A large-scale study tracking over 668,000 dental restorations found that single-surface composite fillings fail at a rate of about 2.6% per year, meaning the vast majority last well beyond five years. Fillings that cover more of the tooth’s surface tend to fail faster, with large fillings (covering four or five surfaces) failing at closer to 4.8% per year. When fillings do fail, the most common outcome is simply needing a replacement filling. About 2.3% of composite fillings eventually lead to root canal treatment, and only 0.4% lead to extraction.

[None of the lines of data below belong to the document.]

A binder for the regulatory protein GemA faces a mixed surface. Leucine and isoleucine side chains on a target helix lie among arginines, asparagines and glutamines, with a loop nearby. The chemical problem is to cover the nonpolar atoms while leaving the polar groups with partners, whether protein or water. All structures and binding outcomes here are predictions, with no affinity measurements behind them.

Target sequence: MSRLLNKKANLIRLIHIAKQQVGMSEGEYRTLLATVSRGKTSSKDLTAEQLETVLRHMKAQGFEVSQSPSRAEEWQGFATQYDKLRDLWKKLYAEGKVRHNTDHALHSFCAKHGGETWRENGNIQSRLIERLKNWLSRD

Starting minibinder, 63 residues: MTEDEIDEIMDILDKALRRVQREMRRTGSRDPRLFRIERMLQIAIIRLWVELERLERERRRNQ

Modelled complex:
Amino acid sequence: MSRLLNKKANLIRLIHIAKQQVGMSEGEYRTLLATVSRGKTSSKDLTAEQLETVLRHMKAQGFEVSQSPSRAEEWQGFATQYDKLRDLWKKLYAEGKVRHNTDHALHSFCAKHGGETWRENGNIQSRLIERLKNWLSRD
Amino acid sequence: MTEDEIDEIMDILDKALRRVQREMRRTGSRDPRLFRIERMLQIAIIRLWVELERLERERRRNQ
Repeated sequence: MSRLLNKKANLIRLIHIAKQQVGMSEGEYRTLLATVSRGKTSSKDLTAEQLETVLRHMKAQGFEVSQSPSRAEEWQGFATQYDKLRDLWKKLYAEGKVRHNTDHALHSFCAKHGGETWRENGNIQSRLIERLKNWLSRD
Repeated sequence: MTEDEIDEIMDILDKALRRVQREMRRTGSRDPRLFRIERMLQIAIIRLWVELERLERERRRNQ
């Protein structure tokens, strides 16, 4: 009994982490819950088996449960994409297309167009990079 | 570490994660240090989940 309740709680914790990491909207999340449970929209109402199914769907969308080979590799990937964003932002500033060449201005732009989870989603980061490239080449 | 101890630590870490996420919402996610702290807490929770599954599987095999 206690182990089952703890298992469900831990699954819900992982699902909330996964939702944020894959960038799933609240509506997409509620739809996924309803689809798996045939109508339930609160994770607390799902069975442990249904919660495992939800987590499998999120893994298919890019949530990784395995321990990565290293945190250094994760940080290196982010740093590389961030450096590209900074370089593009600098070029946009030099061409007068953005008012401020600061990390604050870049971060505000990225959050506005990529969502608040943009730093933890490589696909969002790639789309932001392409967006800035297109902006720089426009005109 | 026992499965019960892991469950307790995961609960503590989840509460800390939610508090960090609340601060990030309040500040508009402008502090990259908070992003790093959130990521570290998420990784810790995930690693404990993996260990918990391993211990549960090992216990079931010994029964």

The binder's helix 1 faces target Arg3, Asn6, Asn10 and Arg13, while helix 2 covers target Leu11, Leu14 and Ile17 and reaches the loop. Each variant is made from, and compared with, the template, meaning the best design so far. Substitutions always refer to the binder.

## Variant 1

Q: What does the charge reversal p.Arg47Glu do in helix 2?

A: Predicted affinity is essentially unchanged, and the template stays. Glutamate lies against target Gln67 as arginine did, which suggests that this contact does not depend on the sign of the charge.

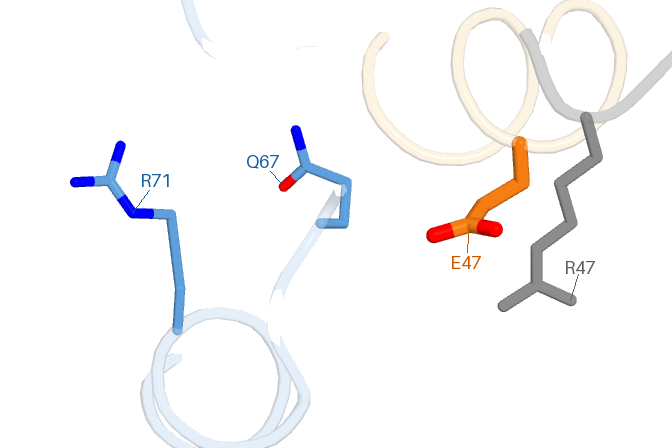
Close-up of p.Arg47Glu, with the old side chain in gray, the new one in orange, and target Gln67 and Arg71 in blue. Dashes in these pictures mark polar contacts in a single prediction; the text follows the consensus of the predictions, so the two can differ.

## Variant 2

The location matters too. Fillings on molars, which bear the heaviest chewing forces, fail slightly more often than those on premolars. Grinding your teeth at night, chewing ice, or eating a diet high in acidic foods can all shorten a filling’s lifespan.

Signs You Shouldn’t Ignore

Some cavities give you obvious warnings. Others don’t. Here’s what to watch for:

  • Sensitivity to sweets or cold that fades quickly: This typically means the decay has reached dentin but the nerve is still healthy. A filling will likely solve it.
  • Sensitivity to heat, or cold sensitivity that lingers: This suggests the nerve is becoming inflamed. The longer the pain lingers after the trigger is removed, the more likely you’ll need more than a filling.
  • Spontaneous pain with no trigger: Pain that shows up on its own, especially throbbing pain at night, points to advanced nerve inflammation or infection.
  • Swelling, pus, or a bad taste: These are signs of abscess. The infection has moved beyond the tooth itself.
  • A tooth that suddenly stops hurting after weeks of pain: This can mean the nerve has died. The infection is still there and still spreading.

The difference between a $200 filling and a $3,000 crown-and-root-canal combination often comes down to a few months of waiting. If you suspect you have a hole in your tooth, the math strongly favors getting it looked at sooner rather than later.